══ Given data
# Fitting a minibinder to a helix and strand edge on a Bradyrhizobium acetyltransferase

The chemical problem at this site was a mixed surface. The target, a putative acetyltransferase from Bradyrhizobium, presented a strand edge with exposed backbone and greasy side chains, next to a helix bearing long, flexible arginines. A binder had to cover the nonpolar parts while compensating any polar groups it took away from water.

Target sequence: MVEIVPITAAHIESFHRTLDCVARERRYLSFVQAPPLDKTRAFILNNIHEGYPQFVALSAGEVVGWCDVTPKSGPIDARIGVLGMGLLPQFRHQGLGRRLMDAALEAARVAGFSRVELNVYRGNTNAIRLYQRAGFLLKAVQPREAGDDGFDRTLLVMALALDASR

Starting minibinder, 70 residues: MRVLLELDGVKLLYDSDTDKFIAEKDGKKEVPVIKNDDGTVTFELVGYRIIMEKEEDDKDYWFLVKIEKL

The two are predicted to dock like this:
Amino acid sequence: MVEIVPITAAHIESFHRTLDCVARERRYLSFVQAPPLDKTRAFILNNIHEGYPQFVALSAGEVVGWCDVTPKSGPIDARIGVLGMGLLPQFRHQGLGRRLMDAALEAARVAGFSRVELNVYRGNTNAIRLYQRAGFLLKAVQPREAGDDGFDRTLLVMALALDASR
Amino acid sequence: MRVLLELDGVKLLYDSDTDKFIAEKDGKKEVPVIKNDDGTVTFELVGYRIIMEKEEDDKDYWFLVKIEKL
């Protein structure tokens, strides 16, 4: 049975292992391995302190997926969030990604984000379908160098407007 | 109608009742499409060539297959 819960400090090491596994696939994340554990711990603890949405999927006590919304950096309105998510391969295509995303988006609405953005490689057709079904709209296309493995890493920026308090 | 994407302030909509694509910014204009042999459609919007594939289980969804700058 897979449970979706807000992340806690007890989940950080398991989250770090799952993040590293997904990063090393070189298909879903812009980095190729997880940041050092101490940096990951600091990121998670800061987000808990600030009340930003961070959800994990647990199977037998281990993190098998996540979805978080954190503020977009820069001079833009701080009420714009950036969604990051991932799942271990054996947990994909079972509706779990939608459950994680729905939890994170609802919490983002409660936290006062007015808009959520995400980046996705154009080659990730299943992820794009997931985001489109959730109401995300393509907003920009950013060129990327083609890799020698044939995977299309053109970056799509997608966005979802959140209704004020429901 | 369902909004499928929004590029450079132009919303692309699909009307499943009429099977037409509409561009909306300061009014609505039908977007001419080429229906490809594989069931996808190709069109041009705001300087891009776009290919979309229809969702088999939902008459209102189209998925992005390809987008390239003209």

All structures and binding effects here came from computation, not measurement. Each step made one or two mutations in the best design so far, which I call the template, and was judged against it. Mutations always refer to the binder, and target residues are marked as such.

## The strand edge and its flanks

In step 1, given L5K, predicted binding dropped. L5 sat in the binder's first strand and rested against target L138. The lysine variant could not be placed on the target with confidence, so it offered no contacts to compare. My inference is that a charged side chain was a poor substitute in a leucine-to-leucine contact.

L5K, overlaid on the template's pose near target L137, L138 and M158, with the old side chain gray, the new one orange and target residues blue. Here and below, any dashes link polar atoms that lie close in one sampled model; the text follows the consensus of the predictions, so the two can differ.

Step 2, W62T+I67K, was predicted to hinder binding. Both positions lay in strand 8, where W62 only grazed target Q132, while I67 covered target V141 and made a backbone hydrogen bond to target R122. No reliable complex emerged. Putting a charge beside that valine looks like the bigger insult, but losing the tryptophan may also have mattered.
════
** Task instructions **
Find the lines above that contain the word "template" and copy each one.

** Result for this task **
All structures and binding effects here came from computation, not measurement. Each step made one or two mutations in the best design so far, which I call the template, and was judged against it. Mutations always refer to the binder, and target residues are marked as such.
L5K, overlaid on the template's pose near target L137, L138 and M158, with the old side chain gray, the new one orange and target residues blue. Here and below, any dashes link polar atoms that lie close in one sampled model; the text follows the consensus of the predictions, so the two can differ.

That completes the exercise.